---------- RECORDS PROVIDED ----------

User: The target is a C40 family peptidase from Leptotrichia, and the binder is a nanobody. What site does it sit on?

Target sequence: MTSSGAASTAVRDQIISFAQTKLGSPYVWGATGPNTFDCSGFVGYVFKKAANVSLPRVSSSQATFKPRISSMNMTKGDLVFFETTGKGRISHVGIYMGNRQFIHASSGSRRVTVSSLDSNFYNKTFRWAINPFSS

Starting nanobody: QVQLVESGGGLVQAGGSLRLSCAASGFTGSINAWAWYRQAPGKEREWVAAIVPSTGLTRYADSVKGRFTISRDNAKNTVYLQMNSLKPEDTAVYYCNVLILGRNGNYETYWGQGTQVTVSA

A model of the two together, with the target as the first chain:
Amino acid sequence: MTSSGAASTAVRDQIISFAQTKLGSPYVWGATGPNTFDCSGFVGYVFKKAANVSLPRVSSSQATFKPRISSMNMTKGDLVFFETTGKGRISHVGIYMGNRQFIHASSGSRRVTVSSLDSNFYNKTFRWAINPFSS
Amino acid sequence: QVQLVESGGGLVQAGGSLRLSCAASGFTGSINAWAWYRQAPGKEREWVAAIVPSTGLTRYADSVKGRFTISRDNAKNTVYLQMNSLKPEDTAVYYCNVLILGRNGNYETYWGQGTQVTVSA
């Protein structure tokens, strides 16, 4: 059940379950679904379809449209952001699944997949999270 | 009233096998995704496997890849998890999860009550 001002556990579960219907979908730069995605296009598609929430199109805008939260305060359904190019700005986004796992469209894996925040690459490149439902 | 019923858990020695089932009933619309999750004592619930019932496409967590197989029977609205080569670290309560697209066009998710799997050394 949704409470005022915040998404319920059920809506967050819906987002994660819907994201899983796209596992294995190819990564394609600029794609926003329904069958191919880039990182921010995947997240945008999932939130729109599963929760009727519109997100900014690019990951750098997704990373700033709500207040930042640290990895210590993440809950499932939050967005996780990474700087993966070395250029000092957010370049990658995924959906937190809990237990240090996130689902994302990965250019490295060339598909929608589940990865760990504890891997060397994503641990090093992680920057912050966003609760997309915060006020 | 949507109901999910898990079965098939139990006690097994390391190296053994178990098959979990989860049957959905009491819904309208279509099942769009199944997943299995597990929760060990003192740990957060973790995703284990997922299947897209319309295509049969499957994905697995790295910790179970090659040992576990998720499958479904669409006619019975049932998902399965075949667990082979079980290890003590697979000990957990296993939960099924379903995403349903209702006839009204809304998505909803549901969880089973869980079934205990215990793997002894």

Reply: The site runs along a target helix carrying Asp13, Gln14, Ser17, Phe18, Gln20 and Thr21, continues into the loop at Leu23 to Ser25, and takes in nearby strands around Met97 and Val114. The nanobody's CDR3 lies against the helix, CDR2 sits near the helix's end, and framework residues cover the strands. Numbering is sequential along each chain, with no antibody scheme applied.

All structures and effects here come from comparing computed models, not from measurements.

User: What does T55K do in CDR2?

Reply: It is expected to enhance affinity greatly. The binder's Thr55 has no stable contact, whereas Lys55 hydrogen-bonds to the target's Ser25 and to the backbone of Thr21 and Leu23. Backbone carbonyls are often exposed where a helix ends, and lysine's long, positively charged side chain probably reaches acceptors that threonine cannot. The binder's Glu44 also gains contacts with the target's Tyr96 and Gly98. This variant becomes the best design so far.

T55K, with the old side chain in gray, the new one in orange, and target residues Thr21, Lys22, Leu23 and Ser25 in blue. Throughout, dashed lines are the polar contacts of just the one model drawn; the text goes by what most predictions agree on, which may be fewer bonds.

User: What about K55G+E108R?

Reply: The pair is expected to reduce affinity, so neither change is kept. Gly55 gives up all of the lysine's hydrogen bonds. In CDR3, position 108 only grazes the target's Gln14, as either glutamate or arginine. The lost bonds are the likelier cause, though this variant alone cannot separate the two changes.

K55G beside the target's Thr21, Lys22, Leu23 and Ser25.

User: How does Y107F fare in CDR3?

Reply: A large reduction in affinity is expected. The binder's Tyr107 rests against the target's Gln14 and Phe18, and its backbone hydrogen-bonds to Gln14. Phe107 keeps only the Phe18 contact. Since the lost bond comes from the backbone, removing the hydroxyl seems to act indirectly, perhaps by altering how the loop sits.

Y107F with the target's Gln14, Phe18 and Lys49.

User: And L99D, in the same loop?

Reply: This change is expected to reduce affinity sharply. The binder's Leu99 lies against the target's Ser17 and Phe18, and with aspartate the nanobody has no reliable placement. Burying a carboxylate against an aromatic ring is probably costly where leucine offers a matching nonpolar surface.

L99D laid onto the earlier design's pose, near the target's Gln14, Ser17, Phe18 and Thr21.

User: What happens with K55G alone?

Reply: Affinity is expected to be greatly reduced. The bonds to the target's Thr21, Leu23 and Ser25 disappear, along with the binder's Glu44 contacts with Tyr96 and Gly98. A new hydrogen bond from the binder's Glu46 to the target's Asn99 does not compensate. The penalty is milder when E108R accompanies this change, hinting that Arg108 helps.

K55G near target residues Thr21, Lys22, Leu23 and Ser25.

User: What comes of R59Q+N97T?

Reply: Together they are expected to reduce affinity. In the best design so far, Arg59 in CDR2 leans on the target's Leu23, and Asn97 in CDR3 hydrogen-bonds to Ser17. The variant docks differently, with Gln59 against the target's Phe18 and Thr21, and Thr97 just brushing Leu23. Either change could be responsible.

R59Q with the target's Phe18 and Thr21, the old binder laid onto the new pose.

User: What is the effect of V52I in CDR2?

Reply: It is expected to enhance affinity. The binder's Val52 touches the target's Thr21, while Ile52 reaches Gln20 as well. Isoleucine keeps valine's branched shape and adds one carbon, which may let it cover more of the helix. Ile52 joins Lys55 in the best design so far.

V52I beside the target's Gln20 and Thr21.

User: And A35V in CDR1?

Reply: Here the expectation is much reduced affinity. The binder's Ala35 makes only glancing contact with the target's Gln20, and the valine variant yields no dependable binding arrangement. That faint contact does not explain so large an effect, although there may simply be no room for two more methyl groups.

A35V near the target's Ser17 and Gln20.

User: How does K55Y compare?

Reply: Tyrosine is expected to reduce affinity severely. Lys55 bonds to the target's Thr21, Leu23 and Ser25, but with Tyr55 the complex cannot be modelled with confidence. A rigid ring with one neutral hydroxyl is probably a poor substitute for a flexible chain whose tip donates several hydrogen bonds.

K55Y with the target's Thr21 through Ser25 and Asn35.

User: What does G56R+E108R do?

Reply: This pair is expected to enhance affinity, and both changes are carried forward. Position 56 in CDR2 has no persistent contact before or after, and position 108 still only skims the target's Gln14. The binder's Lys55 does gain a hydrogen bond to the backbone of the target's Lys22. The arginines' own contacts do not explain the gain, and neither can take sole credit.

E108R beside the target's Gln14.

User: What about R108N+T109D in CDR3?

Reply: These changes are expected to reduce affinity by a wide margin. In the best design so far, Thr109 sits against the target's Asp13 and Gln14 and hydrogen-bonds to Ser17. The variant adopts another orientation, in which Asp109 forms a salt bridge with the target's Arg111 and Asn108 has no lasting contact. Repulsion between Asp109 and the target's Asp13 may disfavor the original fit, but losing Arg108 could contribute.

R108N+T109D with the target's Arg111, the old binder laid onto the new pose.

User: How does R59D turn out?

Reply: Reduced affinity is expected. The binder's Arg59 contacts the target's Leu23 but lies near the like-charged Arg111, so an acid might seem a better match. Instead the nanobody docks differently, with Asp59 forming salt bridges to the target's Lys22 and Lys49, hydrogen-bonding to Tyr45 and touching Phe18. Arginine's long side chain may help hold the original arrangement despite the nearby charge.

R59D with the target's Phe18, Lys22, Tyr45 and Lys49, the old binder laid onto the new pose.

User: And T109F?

----------

■ PROBLEM:
Search each line of the data above for "valine", and copy the lines where it occurs.

■ EXERCISE OUTPUT:
Reply: It is expected to enhance affinity. The binder's Val52 touches the target's Thr21, while Ile52 reaches Gln20 as well. Isoleucine keeps valine's branched shape and adds one carbon, which may let it cover more of the helix. Ile52 joins Lys55 in the best design so far.
Reply: Here the expectation is much reduced affinity. The binder's Ala35 makes only glancing contact with the target's Gln20, and the valine variant yields no dependable binding arrangement. That faint contact does not explain so large an effect, although there may simply be no room for two more methyl groups.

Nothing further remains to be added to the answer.